> Task goal:
Check each line of the listing below for the string "aspartate", then copy every line that has it.

------

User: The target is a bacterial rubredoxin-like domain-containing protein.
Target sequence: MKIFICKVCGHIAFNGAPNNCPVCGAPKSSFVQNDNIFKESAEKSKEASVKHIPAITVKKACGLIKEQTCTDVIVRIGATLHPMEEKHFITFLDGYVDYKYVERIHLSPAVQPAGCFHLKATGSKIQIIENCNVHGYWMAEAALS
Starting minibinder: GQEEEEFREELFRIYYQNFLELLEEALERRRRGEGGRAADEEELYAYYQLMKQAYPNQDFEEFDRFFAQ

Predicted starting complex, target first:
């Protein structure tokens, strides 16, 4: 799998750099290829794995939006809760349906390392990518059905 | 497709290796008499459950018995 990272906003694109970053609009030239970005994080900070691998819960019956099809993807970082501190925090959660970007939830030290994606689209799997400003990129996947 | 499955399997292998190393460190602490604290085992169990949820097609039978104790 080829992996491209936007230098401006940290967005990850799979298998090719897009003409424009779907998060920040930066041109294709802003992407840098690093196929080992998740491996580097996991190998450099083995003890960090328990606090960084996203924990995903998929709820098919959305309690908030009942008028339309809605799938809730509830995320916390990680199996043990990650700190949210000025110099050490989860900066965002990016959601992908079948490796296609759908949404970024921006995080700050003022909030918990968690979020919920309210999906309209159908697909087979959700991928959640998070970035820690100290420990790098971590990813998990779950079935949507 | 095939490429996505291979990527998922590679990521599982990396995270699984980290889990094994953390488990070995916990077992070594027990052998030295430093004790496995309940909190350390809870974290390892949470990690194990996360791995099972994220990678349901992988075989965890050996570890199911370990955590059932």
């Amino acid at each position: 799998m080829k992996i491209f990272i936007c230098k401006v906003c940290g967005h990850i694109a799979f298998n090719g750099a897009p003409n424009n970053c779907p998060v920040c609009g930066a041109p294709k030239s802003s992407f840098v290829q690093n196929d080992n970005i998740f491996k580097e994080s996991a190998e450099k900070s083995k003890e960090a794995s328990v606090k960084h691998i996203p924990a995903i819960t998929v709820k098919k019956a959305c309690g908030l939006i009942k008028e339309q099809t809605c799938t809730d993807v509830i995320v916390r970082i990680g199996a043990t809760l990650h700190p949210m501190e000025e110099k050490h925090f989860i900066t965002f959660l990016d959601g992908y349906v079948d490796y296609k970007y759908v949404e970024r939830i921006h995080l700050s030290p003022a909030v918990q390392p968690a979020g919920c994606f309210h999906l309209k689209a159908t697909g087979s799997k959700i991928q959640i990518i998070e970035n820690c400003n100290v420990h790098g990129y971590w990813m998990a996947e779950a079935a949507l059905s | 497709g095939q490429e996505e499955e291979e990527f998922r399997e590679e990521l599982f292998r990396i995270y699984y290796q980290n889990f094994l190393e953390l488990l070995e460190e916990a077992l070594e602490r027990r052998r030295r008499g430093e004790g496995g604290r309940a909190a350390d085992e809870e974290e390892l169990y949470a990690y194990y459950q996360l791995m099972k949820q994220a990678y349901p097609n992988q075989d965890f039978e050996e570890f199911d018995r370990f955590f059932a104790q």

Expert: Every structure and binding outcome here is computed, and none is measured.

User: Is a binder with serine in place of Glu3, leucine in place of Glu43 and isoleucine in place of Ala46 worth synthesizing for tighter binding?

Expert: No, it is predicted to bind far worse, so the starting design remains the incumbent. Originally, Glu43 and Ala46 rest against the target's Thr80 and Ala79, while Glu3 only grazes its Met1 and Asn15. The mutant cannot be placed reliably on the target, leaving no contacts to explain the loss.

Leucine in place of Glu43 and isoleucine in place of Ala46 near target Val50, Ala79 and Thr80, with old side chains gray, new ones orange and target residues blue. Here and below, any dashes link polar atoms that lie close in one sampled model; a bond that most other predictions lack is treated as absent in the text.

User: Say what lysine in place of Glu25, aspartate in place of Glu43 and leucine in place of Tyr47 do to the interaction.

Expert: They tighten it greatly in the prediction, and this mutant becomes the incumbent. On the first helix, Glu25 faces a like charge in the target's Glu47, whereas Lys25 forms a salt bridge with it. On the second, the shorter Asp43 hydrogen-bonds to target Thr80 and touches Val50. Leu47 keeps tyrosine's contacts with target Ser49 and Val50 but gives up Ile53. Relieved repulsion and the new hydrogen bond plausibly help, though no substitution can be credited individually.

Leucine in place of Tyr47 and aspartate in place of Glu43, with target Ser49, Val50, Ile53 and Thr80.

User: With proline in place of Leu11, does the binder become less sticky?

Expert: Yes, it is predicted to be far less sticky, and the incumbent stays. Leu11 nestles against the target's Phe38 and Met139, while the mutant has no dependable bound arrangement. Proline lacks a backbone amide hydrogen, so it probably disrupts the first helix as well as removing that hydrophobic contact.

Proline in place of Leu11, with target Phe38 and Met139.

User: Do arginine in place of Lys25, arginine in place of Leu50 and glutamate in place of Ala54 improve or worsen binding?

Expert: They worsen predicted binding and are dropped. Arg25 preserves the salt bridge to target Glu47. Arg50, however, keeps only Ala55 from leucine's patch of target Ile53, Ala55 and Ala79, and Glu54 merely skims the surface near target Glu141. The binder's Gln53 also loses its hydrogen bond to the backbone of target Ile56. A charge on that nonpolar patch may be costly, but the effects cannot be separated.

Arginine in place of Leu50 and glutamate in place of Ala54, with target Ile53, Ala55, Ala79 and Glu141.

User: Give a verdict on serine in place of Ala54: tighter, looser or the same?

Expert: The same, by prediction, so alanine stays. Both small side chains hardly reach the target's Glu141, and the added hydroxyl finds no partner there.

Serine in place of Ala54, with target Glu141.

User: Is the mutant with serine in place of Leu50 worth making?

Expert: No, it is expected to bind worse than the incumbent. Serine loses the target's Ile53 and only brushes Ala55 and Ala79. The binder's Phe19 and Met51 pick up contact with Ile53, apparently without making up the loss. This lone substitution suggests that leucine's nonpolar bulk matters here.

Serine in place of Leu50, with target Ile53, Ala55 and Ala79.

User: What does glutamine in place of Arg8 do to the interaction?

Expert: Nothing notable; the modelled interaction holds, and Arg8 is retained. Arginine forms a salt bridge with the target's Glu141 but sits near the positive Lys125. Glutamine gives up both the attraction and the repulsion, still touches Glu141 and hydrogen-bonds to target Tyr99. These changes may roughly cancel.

------

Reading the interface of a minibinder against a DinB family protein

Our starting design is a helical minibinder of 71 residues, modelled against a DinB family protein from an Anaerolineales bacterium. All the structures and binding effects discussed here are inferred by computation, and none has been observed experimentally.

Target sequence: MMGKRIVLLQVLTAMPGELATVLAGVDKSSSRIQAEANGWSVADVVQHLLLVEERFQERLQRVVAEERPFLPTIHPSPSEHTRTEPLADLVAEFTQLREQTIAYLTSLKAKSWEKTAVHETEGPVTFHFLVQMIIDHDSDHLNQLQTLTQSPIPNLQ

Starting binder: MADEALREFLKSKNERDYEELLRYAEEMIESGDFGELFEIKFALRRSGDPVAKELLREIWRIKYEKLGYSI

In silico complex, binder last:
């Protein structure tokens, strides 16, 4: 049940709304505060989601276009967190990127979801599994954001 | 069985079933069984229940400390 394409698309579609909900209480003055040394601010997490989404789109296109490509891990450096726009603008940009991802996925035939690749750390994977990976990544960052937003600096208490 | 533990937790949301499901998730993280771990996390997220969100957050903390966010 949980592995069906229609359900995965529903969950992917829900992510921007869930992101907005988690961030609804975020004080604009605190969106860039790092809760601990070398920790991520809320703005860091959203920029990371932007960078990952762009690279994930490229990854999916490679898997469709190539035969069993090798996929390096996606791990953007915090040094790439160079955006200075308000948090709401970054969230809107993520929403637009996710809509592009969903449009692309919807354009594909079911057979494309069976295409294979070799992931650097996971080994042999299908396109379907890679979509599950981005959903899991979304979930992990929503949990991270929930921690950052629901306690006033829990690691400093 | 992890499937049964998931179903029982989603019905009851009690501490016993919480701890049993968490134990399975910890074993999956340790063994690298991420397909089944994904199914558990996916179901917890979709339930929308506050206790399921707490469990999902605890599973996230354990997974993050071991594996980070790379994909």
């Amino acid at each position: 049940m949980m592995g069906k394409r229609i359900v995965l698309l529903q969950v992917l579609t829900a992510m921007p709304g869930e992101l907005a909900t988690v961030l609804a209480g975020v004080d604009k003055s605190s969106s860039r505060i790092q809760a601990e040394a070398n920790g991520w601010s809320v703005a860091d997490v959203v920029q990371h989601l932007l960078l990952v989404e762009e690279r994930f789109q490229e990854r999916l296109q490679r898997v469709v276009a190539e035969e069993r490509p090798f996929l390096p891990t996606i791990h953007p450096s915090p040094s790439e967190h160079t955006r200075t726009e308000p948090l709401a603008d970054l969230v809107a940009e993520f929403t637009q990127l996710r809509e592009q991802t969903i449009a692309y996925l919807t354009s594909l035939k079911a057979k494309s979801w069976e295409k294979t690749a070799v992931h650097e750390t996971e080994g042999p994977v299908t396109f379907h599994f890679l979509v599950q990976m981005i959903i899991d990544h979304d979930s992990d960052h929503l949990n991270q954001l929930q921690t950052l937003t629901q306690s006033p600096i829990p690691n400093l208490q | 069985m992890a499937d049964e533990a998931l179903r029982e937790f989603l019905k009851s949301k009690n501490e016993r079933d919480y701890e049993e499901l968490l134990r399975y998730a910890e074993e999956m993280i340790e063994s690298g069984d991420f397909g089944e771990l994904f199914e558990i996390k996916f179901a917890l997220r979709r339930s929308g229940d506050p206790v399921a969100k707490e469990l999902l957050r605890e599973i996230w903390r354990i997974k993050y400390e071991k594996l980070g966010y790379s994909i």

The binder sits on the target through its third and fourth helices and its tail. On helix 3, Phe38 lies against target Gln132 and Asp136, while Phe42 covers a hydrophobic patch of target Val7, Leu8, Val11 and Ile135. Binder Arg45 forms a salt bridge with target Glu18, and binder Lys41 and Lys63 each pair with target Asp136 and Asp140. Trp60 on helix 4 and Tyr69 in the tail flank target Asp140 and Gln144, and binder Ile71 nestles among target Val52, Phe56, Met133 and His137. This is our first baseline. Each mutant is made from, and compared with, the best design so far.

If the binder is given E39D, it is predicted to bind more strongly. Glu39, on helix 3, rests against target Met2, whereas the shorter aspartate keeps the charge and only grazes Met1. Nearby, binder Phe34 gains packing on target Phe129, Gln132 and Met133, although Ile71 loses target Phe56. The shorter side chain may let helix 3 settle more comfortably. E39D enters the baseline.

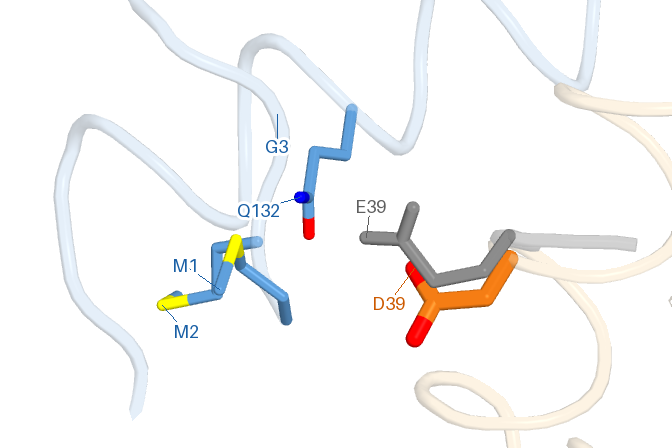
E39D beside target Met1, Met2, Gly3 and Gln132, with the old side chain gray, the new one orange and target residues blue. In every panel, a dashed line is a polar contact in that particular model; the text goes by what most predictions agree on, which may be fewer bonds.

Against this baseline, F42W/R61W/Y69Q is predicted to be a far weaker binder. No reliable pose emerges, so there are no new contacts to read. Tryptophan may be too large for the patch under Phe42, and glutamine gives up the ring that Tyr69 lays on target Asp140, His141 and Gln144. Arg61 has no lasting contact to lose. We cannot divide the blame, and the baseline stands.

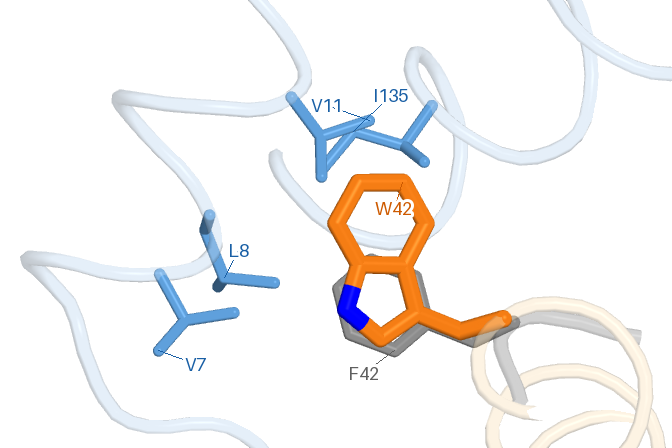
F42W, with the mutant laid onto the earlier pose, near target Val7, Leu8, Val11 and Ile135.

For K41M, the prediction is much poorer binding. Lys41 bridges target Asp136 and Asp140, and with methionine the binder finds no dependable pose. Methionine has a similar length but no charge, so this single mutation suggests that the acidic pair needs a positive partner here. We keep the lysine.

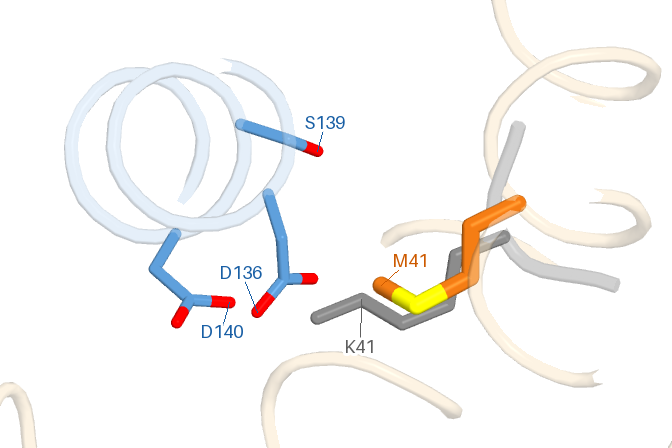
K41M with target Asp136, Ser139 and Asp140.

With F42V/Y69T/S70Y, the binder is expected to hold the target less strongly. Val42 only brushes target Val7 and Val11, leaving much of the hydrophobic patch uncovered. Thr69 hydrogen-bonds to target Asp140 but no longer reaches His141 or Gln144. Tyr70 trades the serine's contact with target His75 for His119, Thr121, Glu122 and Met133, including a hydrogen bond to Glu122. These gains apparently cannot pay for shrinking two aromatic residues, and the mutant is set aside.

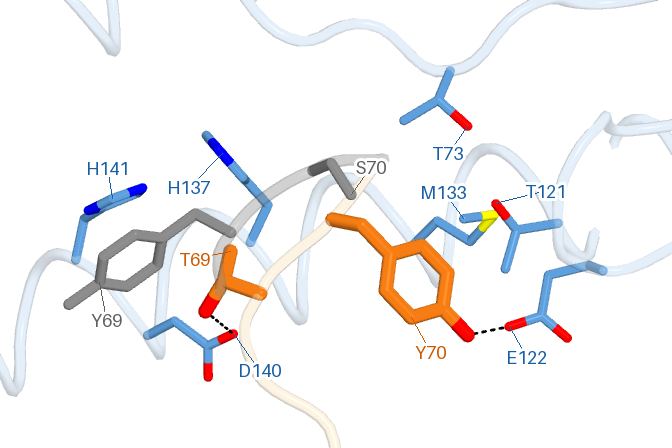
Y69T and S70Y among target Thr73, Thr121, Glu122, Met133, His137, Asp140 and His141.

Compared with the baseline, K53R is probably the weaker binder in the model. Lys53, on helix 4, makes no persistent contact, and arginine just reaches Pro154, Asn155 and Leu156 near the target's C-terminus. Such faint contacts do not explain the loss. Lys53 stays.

------

> Answer to the problem:
User: Say what lysine in place of Glu25, aspartate in place of Glu43 and leucine in place of Tyr47 do to the interaction.
Leucine in place of Tyr47 and aspartate in place of Glu43, with target Ser49, Val50, Ile53 and Thr80.
If the binder is given E39D, it is predicted to bind more strongly. Glu39, on helix 3, rests against target Met2, whereas the shorter aspartate keeps the charge and only grazes Met1. Nearby, binder Phe34 gains packing on target Phe129, Gln132 and Met133, although Ile71 loses target Phe56. The shorter side chain may let helix 3 settle more comfortably. E39D enters the baseline.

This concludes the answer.